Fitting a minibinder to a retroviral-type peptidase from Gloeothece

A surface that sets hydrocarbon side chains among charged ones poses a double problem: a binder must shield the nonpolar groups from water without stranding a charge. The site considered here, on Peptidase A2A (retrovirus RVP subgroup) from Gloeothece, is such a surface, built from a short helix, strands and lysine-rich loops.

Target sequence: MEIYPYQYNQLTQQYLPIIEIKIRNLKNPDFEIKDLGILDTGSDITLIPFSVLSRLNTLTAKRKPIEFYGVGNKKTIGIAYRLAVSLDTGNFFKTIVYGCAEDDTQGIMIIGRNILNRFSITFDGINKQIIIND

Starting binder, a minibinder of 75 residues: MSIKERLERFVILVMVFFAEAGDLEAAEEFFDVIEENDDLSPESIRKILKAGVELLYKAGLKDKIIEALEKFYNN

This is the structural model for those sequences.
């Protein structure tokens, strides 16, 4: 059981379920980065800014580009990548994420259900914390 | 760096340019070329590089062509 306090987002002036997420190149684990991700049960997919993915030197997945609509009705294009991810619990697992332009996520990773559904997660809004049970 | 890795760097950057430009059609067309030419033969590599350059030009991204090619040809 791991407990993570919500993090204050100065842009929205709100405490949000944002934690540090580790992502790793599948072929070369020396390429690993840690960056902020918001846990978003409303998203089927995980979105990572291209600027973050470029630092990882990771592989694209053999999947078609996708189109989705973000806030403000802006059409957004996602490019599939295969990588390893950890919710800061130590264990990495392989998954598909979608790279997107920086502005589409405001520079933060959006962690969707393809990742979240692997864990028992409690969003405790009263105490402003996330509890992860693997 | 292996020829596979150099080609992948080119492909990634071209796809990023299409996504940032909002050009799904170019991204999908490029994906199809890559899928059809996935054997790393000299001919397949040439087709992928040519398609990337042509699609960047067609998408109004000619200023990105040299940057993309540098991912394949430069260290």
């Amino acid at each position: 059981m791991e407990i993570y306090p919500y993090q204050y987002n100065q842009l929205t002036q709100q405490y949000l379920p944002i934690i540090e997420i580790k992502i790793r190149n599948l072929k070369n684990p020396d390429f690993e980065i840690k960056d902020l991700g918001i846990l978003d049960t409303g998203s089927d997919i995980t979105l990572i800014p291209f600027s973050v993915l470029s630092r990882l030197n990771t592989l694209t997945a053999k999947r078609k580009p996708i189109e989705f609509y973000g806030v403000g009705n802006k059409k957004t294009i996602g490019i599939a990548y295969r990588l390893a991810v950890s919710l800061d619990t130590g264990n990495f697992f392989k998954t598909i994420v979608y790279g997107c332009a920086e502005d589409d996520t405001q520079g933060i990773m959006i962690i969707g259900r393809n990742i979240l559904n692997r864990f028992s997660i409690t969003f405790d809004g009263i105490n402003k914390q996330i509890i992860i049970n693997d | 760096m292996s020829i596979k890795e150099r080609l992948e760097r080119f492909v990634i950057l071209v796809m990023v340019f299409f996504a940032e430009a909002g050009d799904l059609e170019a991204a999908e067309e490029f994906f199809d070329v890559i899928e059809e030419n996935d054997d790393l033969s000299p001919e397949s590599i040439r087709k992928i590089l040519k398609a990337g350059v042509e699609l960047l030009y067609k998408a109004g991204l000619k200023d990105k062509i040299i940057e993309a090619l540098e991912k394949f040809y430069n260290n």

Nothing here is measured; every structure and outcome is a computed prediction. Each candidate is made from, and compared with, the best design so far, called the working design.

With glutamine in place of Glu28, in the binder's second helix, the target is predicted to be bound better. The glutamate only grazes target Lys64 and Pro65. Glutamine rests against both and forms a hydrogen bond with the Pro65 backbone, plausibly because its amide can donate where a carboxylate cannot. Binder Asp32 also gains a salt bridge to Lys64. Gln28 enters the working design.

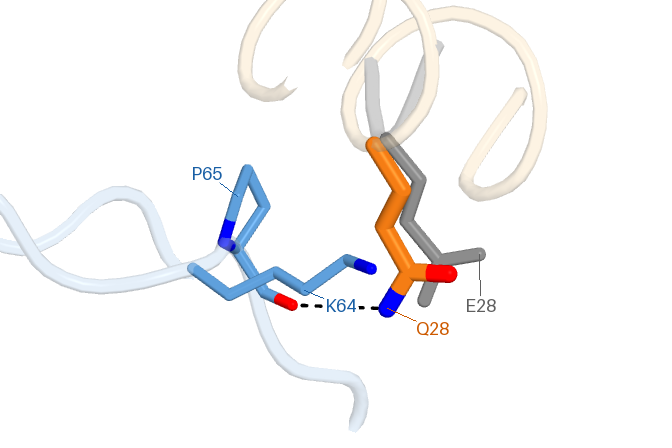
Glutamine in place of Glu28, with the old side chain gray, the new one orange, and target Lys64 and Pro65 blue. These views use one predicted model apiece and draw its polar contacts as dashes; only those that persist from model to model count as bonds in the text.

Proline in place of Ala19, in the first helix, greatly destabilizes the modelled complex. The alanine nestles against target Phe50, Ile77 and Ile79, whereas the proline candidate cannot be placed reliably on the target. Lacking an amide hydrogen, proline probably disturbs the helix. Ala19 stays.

**Problem details**
Please restate the material word for word; the pictures stay out.

**Worked solution**
Fitting a minibinder to a retroviral-type peptidase from Gloeothece

A surface that sets hydrocarbon side chains among charged ones poses a double problem: a binder must shield the nonpolar groups from water without stranding a charge. The site considered here, on Peptidase A2A (retrovirus RVP subgroup) from Gloeothece, is such a surface, built from a short helix, strands and lysine-rich loops.

Target sequence: MEIYPYQYNQLTQQYLPIIEIKIRNLKNPDFEIKDLGILDTGSDITLIPFSVLSRLNTLTAKRKPIEFYGVGNKKTIGIAYRLAVSLDTGNFFKTIVYGCAEDDTQGIMIIGRNILNRFSITFDGINKQIIIND

Starting binder, a minibinder of 75 residues: MSIKERLERFVILVMVFFAEAGDLEAAEEFFDVIEENDDLSPESIRKILKAGVELLYKAGLKDKIIEALEKFYNN

This is the structural model for those sequences.
């Protein structure tokens, strides 16, 4: 059981379920980065800014580009990548994420259900914390 | 760096340019070329590089062509 306090987002002036997420190149684990991700049960997919993915030197997945609509009705294009991810619990697992332009996520990773559904997660809004049970 | 890795760097950057430009059609067309030419033969590599350059030009991204090619040809 791991407990993570919500993090204050100065842009929205709100405490949000944002934690540090580790992502790793599948072929070369020396390429690993840690960056902020918001846990978003409303998203089927995980979105990572291209600027973050470029630092990882990771592989694209053999999947078609996708189109989705973000806030403000802006059409957004996602490019599939295969990588390893950890919710800061130590264990990495392989998954598909979608790279997107920086502005589409405001520079933060959006962690969707393809990742979240692997864990028992409690969003405790009263105490402003996330509890992860693997 | 292996020829596979150099080609992948080119492909990634071209796809990023299409996504940032909002050009799904170019991204999908490029994906199809890559899928059809996935054997790393000299001919397949040439087709992928040519398609990337042509699609960047067609998408109004000619200023990105040299940057993309540098991912394949430069260290």
């Amino acid at each position: 059981m791991e407990i993570y306090p919500y993090q204050y987002n100065q842009l929205t002036q709100q405490y949000l379920p944002i934690i540090e997420i580790k992502i790793r190149n599948l072929k070369n684990p020396d390429f690993e980065i840690k960056d902020l991700g918001i846990l978003d049960t409303g998203s089927d997919i995980t979105l990572i800014p291209f600027s973050v993915l470029s630092r990882l030197n990771t592989l694209t997945a053999k999947r078609k580009p996708i189109e989705f609509y973000g806030v403000g009705n802006k059409k957004t294009i996602g490019i599939a990548y295969r990588l390893a991810v950890s919710l800061d619990t130590g264990n990495f697992f392989k998954t598909i994420v979608y790279g997107c332009a920086e502005d589409d996520t405001q520079g933060i990773m959006i962690i969707g259900r393809n990742i979240l559904n692997r864990f028992s997660i409690t969003f405790d809004g009263i105490n402003k914390q996330i509890i992860i049970n693997d | 760096m292996s020829i596979k890795e150099r080609l992948e760097r080119f492909v990634i950057l071209v796809m990023v340019f299409f996504a940032e430009a909002g050009d799904l059609e170019a991204a999908e067309e490029f994906f199809d070329v890559i899928e059809e030419n996935d054997d790393l033969s000299p001919e397949s590599i040439r087709k992928i590089l040519k398609a990337g350059v042509e699609l960047l030009y067609k998408a109004g991204l000619k200023d990105k062509i040299i940057e993309a090619l540098e991912k394949f040809y430069n260290n």

Nothing here is measured; every structure and outcome is a computed prediction. Each candidate is made from, and compared with, the best design so far, called the working design.

With glutamine in place of Glu28, in the binder's second helix, the target is predicted to be bound better. The glutamate only grazes target Lys64 and Pro65. Glutamine rests against both and forms a hydrogen bond with the Pro65 backbone, plausibly because its amide can donate where a carboxylate cannot. Binder Asp32 also gains a salt bridge to Lys64. Gln28 enters the working design.

Glutamine in place of Glu28, with the old side chain gray, the new one orange, and target Lys64 and Pro65 blue. These views use one predicted model apiece and draw its polar contacts as dashes; only those that persist from model to model count as bonds in the text.

Proline in place of Ala19, in the first helix, greatly destabilizes the modelled complex. The alanine nestles against target Phe50, Ile77 and Ile79, whereas the proline candidate cannot be placed reliably on the target. Lacking an amide hydrogen, proline probably disturbs the helix. Ala19 stays.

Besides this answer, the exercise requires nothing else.